In my private practice (I am a licensed psychologist with a Psy.D. degree), I can’t imagine using a cookbook with a client who has multiple personalities to help one alter address his or her panic attacks. What do I do if another alter doesn’t want to do that? What if the first alter gets too scared and the client switches to another alter? You get the picture. I then have to rely on my training (scientific or not), experience (empirically verified or not), professional intuition (developed over years of dealing with this type of situation), and a tad bit of on-the-fly creativity. Put that in a cookbook and run some statistical models on it!

Many academics seem to have a need to gratify their egos by thinking of themselves as real scientists. No doubt they do their best with the tools they have and the knowledge they have upon which to build theories. These are very primitive at best, relative to modern physics, chemistry, biology, and the other “hard” sciences. But then they whine about how we “in the trenches” don’t use their results. I say, thank you very much, but keep trying until you’re useful to us.

Unfortunately, Ms. Begley’s article served to take one person’s journal article and generalize its propaganda. I’m sure Dr. Baker is delighted. However, all of us chickens who were unfairly denigrated by the article (in my mind) now have yet another misunderstanding to explain to an already skeptical public about the value of our work.
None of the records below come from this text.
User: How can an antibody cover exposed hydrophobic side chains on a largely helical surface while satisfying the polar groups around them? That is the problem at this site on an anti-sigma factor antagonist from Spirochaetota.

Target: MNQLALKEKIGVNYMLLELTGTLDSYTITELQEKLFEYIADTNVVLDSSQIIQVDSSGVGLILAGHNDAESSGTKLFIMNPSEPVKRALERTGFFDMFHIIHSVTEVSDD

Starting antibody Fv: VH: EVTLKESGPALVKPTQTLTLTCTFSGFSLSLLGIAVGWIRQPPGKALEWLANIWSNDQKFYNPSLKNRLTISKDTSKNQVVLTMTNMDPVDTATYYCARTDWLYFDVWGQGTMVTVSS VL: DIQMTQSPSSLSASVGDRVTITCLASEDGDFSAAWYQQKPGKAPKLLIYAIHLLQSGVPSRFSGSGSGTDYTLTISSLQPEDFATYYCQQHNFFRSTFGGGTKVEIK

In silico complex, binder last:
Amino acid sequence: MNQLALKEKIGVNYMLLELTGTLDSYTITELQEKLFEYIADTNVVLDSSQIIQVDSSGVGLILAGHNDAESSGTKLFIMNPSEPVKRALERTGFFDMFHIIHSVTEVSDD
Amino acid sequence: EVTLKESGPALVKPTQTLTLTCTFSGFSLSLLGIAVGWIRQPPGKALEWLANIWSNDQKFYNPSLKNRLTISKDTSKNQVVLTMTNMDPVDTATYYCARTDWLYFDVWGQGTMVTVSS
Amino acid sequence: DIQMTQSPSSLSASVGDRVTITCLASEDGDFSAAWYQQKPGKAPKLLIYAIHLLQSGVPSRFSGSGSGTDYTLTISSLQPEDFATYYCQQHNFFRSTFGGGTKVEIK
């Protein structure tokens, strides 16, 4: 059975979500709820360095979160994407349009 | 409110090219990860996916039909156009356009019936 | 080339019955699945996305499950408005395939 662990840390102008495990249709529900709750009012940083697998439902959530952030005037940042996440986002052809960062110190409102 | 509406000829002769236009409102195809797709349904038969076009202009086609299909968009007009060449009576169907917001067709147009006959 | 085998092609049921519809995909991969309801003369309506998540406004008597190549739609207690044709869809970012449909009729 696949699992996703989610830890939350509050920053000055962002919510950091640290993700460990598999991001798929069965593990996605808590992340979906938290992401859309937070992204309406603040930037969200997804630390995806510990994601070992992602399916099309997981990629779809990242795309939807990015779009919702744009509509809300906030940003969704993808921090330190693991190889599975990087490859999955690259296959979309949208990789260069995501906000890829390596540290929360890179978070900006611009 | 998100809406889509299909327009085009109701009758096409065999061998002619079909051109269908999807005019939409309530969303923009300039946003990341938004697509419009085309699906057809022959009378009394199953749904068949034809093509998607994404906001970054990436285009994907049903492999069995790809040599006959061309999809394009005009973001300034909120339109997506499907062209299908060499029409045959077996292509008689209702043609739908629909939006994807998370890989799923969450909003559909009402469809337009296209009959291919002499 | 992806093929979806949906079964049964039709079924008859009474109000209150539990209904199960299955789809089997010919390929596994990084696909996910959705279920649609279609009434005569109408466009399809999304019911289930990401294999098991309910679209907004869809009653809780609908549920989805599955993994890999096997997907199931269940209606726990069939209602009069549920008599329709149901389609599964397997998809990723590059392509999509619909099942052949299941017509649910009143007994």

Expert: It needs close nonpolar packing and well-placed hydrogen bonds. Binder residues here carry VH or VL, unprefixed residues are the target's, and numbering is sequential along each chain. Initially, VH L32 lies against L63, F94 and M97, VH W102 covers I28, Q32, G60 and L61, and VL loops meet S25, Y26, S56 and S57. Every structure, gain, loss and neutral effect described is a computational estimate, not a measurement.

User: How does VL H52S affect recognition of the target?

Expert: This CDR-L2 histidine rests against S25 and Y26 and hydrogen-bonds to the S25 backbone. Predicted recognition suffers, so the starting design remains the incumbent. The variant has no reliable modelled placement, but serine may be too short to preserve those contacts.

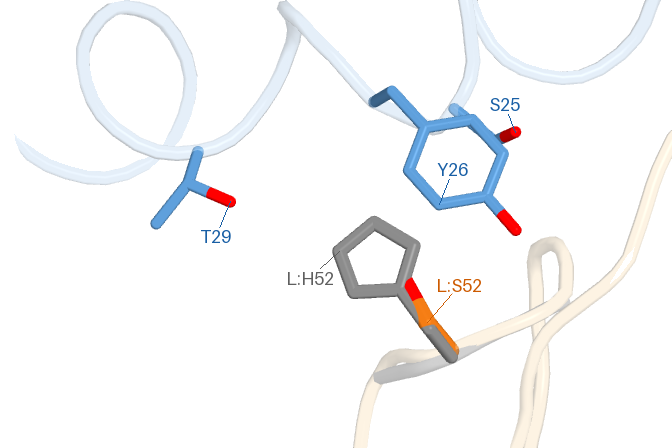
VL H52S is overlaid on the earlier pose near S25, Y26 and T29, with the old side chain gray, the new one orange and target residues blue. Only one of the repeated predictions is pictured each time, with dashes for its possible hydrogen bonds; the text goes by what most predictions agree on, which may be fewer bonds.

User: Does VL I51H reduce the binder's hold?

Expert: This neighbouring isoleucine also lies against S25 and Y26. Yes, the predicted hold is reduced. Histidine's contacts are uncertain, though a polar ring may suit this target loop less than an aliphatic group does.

Did we forget to thank you?

Lastly (yes, I am winding this up), the first person to apply scientific methods to psychotherapy was Carl Rogers, Ph.D. He was president of the American Psychological Association (APA) and the first recipient of the APA Award for Distinguished Scientific Contributions. This was back in 1956 when the APA was dominated by academics (as Rogers was). He scientifically developed a set of conditions therapists must establish within their relationship with a client (he coined this term) so the client has the most likely chance of improving psychologically. Therapists still learn and follow these criteria to this day. So, maybe psychologists are not ignoring all the evidence, just the evidence that does not help them help others.